Hence the optimization used by rustc directly impacts what optimized MIR is generated, which in turn impacts the extracted callgraph.
Generally it is recommended to run using the same compiler flags as used when building your binary, to ensure (as best as possible) that the callgraph corresponds to the one that ends up in your binary.
However the MIR optimization is not the only optimization that is relevant to your binary. The LLVM codegen pass, as well as the linker, play an important role in this. This becomes very relevant for opt-level=z, when the MIR inliner does not behave as aggressively as opt-level=2. Instead inlining is left mostly to LLVM codegen.
As a consequence of this when using opt-level=z, the checks for the compiler option debug_assertions and flag ub_checks are not eliminated from the MIR (even though they could be false and thus be deleted). This results in a lot of instances of assert and a call to panic ending up in your callgraph, even though they are not applicable in the final binary. Ideally these would not be present in the callgraph.

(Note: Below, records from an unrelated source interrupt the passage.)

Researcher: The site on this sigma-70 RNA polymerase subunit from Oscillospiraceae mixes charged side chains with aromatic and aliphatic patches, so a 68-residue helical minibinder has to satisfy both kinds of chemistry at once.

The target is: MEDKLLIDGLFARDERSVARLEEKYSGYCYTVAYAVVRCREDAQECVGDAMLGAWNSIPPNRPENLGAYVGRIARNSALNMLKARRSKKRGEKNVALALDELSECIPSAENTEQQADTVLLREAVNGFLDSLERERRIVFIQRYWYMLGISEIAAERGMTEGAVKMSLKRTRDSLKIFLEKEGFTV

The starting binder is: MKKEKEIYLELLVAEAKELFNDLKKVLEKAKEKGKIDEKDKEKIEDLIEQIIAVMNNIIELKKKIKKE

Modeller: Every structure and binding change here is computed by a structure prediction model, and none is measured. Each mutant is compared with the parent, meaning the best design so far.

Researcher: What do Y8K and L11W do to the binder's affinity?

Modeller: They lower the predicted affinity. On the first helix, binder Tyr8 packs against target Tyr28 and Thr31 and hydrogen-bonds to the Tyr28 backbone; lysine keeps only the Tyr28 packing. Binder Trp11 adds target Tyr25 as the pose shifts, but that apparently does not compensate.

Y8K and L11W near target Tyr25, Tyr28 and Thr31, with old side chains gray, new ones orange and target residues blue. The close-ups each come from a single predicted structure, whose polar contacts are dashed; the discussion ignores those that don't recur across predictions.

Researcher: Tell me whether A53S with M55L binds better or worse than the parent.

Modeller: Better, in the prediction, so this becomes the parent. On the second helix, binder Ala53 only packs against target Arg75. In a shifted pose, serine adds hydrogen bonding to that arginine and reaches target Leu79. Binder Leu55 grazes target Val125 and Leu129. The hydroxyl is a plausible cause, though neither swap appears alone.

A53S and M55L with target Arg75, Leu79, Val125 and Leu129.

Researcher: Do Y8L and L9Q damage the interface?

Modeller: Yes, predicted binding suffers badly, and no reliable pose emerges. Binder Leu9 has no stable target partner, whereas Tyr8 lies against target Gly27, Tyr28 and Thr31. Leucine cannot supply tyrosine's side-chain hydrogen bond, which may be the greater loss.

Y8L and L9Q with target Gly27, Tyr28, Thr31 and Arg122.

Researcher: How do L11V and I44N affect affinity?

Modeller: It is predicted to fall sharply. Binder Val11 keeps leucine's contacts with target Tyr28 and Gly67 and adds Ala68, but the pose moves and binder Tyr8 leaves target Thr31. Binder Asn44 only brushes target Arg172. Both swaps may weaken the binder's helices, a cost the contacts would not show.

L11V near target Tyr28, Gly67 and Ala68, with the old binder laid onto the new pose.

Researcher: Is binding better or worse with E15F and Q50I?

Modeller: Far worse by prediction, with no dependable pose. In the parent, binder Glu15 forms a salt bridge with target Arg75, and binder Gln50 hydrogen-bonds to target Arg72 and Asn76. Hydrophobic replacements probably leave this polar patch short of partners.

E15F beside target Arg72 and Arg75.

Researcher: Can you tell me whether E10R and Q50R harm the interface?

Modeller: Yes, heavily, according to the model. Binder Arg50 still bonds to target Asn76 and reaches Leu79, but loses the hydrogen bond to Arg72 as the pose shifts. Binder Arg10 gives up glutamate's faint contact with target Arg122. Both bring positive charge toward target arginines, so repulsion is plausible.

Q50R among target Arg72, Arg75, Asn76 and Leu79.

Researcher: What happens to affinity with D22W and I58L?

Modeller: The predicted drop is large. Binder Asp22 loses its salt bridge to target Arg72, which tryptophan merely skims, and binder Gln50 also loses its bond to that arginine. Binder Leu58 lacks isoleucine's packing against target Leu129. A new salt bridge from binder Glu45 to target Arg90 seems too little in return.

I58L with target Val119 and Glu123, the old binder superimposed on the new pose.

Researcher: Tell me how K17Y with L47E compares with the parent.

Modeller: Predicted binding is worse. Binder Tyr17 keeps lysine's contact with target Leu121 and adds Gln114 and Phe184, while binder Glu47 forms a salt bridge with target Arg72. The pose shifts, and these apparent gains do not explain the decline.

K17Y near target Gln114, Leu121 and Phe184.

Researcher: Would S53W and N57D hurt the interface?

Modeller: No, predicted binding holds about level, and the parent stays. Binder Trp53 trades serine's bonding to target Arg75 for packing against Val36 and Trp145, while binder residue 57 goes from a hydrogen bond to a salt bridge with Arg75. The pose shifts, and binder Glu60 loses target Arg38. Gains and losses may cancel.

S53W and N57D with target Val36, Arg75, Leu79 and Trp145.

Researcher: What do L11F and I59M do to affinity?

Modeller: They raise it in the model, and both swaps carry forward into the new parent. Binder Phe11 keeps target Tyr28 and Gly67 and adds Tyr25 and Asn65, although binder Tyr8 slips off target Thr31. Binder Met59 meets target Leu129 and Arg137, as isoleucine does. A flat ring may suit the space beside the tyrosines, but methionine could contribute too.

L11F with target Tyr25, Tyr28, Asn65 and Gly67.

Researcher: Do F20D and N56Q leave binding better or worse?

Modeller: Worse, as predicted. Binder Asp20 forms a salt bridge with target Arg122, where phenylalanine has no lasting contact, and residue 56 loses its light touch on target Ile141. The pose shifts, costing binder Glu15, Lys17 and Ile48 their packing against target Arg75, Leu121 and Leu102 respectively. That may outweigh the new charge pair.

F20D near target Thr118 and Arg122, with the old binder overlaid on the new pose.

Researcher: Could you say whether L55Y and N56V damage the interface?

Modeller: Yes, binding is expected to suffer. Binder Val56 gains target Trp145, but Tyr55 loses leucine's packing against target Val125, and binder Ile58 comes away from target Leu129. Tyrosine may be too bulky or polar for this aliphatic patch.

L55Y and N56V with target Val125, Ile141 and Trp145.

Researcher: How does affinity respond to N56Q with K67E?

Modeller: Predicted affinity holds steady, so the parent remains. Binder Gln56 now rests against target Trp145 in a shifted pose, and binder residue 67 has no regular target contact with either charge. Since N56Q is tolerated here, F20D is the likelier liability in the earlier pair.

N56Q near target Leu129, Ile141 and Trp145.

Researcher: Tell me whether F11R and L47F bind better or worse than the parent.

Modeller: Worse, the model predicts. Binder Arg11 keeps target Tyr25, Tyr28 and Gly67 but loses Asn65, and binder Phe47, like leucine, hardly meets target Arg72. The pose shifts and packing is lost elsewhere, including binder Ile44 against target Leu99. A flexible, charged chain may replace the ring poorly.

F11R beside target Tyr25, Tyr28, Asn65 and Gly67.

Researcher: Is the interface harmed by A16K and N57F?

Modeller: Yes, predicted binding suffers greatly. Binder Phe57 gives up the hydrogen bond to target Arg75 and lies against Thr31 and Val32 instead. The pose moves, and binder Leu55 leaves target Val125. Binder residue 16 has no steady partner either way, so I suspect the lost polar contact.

For now it is recommended to run CGA with a profile specific to it using opt-level=2, and to not use opt-level=z unless you do not mind a lot of false-positives. The downside of this is that a lot more functions will be inlined, making the callgraphs potentially less usable.
At a later date a custom optimization pass might be added to CGA to eliminate these specific checks leveraging the compilers const_eval pass.